Die oberste Vermessungsbehörde bestellt auf Antrag zur Durchführung von Liegenschaftsvermessungen freiberuflich tätige Vermessungsingenieure als Träger eines öffentlichen Amts, soweit das öffentliche Interesse an einem geordneten amtlichen Vermessungswesen nicht entgegensteht.

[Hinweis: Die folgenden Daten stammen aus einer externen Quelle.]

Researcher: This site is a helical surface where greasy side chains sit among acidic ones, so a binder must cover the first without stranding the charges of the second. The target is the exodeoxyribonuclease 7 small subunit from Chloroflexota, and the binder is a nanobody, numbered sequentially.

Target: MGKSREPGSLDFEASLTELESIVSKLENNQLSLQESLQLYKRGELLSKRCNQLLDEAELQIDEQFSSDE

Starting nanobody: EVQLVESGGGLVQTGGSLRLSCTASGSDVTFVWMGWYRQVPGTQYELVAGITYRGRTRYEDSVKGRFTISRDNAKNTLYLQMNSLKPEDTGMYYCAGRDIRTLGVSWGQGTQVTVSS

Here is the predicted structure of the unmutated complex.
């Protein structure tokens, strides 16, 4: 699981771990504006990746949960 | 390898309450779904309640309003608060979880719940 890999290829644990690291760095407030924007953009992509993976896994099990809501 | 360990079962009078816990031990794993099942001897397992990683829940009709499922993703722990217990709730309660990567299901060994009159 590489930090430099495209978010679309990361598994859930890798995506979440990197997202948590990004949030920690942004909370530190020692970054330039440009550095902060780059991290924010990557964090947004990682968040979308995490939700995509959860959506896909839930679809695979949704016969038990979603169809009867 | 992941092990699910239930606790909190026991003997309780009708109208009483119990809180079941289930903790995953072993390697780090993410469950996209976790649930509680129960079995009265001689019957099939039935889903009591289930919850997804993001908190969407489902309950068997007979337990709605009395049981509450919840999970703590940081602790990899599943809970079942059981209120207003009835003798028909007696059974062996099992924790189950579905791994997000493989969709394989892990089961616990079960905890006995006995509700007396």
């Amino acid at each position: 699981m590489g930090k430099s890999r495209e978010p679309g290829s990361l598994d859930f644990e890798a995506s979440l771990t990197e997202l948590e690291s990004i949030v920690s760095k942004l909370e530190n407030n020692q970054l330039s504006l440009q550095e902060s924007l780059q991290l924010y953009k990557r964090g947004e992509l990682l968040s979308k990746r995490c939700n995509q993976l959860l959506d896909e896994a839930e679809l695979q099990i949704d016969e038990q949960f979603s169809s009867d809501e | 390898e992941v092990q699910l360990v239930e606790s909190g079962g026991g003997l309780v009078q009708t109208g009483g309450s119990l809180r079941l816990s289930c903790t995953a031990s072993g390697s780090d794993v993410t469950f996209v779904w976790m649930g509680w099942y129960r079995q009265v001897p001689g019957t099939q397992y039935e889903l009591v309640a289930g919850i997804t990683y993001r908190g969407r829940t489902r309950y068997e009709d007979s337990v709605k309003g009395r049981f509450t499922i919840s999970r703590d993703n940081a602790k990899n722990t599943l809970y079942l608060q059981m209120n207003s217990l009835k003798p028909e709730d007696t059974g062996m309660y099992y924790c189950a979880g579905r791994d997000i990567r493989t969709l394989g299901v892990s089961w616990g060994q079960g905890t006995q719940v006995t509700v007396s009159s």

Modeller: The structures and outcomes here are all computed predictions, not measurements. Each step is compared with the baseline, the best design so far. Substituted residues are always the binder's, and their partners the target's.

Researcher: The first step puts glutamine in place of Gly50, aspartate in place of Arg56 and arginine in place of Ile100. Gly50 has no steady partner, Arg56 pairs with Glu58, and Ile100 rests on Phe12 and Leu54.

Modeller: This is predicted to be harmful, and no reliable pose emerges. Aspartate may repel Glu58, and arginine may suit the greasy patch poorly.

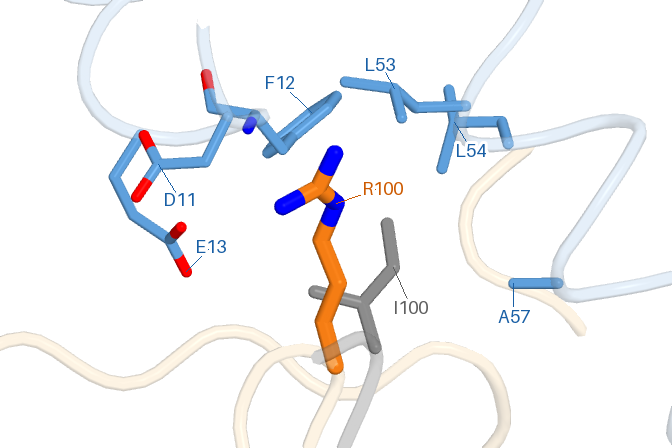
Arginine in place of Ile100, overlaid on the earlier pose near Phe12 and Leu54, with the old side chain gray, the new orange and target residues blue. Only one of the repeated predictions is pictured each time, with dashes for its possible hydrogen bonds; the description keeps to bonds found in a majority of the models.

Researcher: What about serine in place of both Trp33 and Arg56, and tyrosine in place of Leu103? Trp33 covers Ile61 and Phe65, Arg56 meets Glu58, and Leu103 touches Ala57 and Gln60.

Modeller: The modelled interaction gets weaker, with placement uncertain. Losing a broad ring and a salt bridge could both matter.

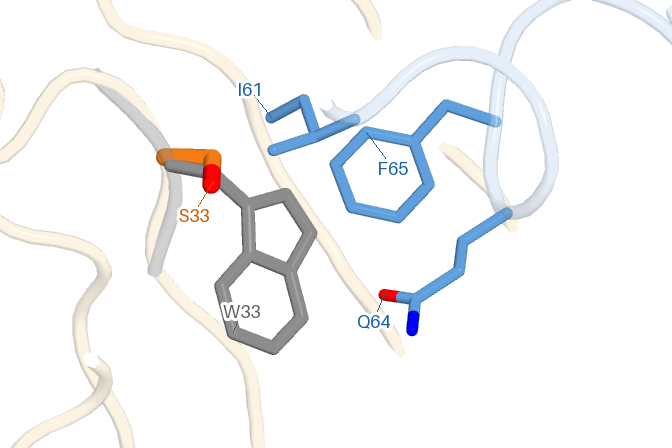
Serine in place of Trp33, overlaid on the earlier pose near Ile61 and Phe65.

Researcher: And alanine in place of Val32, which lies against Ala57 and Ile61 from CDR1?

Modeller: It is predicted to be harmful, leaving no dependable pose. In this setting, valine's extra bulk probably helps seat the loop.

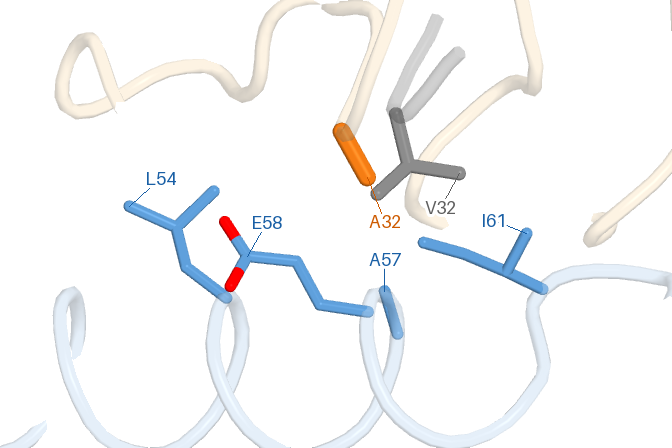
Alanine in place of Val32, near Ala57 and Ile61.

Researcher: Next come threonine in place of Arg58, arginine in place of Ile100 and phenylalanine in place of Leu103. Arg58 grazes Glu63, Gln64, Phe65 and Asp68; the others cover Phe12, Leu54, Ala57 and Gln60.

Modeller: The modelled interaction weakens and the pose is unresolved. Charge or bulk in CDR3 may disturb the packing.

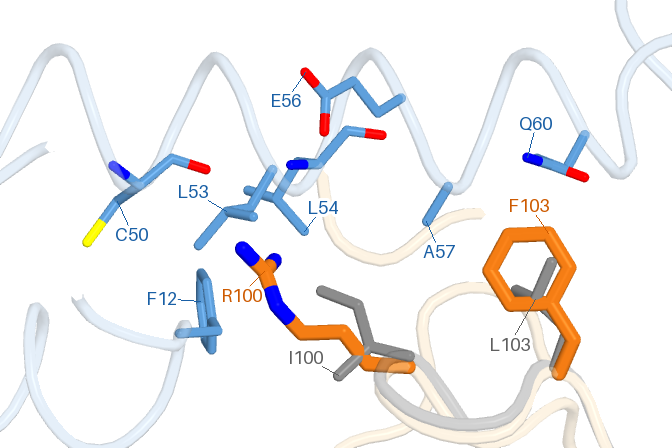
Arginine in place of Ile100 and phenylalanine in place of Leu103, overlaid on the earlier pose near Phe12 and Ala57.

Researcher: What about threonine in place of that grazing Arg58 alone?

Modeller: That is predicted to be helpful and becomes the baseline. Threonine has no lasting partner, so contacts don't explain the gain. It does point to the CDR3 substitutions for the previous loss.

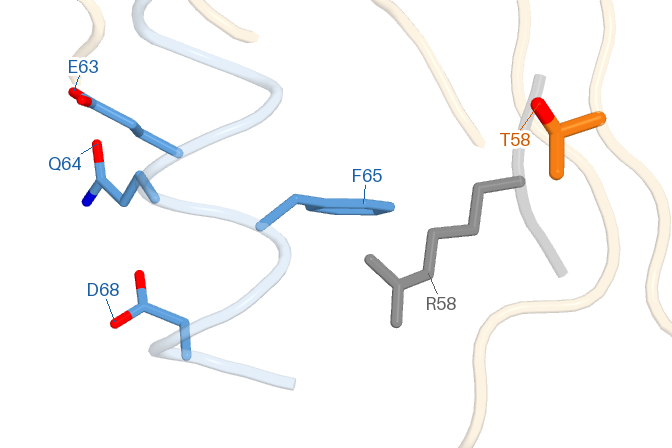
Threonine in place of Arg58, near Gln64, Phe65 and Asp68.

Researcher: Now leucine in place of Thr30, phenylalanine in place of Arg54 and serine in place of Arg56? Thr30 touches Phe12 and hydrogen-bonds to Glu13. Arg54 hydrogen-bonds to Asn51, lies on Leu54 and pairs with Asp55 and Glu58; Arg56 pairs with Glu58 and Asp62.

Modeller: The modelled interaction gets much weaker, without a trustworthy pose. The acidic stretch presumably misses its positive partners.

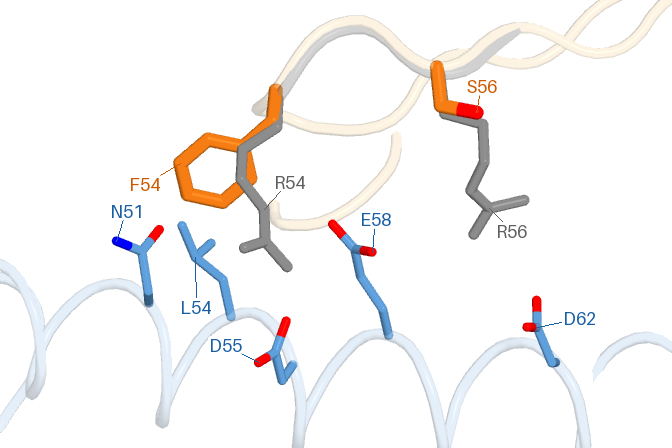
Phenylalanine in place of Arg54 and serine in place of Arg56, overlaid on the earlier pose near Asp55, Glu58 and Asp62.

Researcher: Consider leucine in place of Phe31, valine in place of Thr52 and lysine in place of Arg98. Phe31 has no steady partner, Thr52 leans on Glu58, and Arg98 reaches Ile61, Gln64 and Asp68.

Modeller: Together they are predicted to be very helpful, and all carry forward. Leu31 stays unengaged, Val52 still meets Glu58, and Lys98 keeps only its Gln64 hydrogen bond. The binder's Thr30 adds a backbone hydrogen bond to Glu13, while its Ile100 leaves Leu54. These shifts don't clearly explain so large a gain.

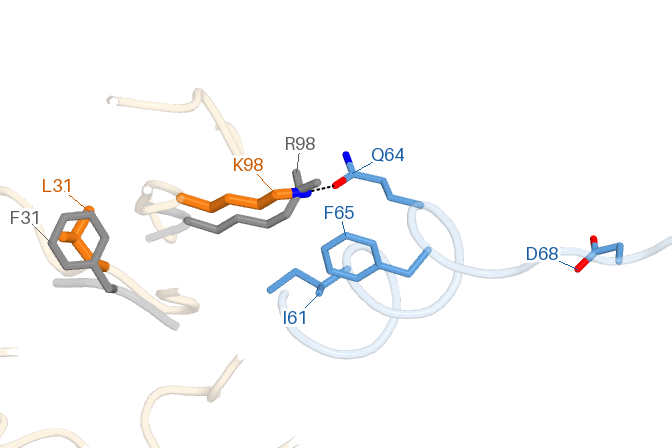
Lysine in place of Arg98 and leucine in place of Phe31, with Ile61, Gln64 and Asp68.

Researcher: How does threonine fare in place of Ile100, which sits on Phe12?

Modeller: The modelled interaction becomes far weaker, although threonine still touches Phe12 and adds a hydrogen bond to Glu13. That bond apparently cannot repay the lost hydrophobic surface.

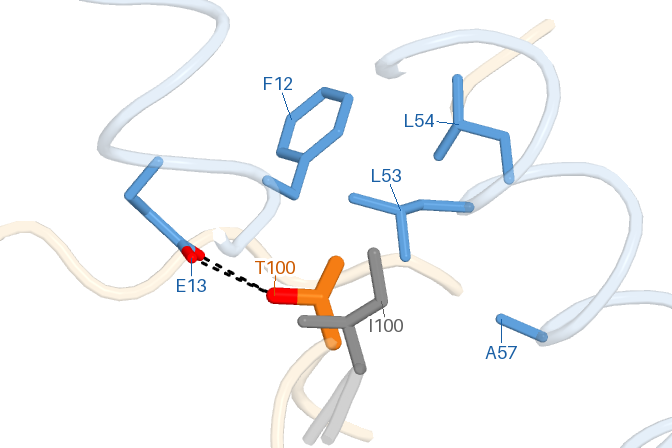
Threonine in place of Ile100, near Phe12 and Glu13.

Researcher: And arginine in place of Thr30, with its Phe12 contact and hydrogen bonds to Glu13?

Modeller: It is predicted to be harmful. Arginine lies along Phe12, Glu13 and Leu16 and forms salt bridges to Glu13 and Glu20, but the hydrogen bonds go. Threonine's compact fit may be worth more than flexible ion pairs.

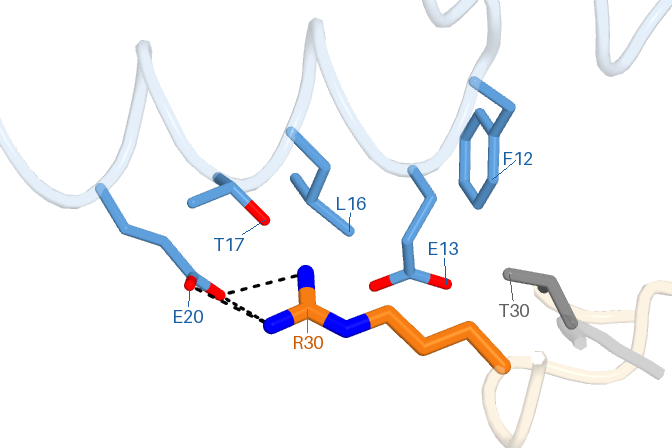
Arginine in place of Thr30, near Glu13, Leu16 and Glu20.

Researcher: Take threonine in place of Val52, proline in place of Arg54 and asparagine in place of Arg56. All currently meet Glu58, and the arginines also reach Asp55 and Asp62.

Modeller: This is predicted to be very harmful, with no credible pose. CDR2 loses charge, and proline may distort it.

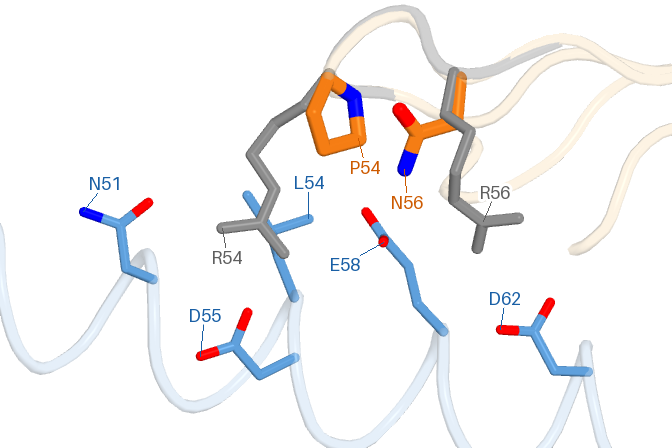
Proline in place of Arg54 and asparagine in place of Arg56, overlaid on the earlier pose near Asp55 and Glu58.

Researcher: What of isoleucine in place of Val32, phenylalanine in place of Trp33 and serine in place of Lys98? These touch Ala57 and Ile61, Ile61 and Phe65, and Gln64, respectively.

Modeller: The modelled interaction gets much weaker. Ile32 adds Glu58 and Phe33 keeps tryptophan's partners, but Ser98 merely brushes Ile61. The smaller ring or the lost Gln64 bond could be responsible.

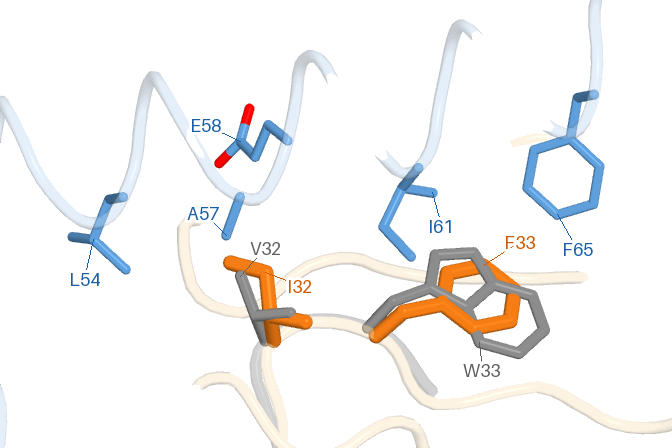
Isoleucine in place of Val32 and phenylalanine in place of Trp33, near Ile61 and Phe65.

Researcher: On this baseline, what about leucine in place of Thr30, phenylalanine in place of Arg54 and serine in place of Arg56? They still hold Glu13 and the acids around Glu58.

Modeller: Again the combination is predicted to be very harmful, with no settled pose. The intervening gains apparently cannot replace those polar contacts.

Es dürfen nur Personen bestellt werden, die die Voraussetzungen nach § 7 Abs. 1 Nr. 1 und 2 des Beamtenstatusgesetzes erfüllen und entweder
die Befähigung für den höheren vermessungstechnischen Verwaltungsdienst erworben haben und danach insgesamt mindestens ein Jahr in nicht unerheblichem Umfang mit der Durchführung von verschiedenartigen Liegenschaftsvermessungen in Baden-Württemberg beschäftigt waren oder
die Befähigung für den gehobenen vermessungstechnischen Verwaltungsdienst erworben haben und danach insgesamt mindestens zwei Jahre in nicht unerheblichem Umfang mit der Durchführung von verschiedenartigen Liegenschaftsvermessungen in Baden-Württemberg beschäftigt waren.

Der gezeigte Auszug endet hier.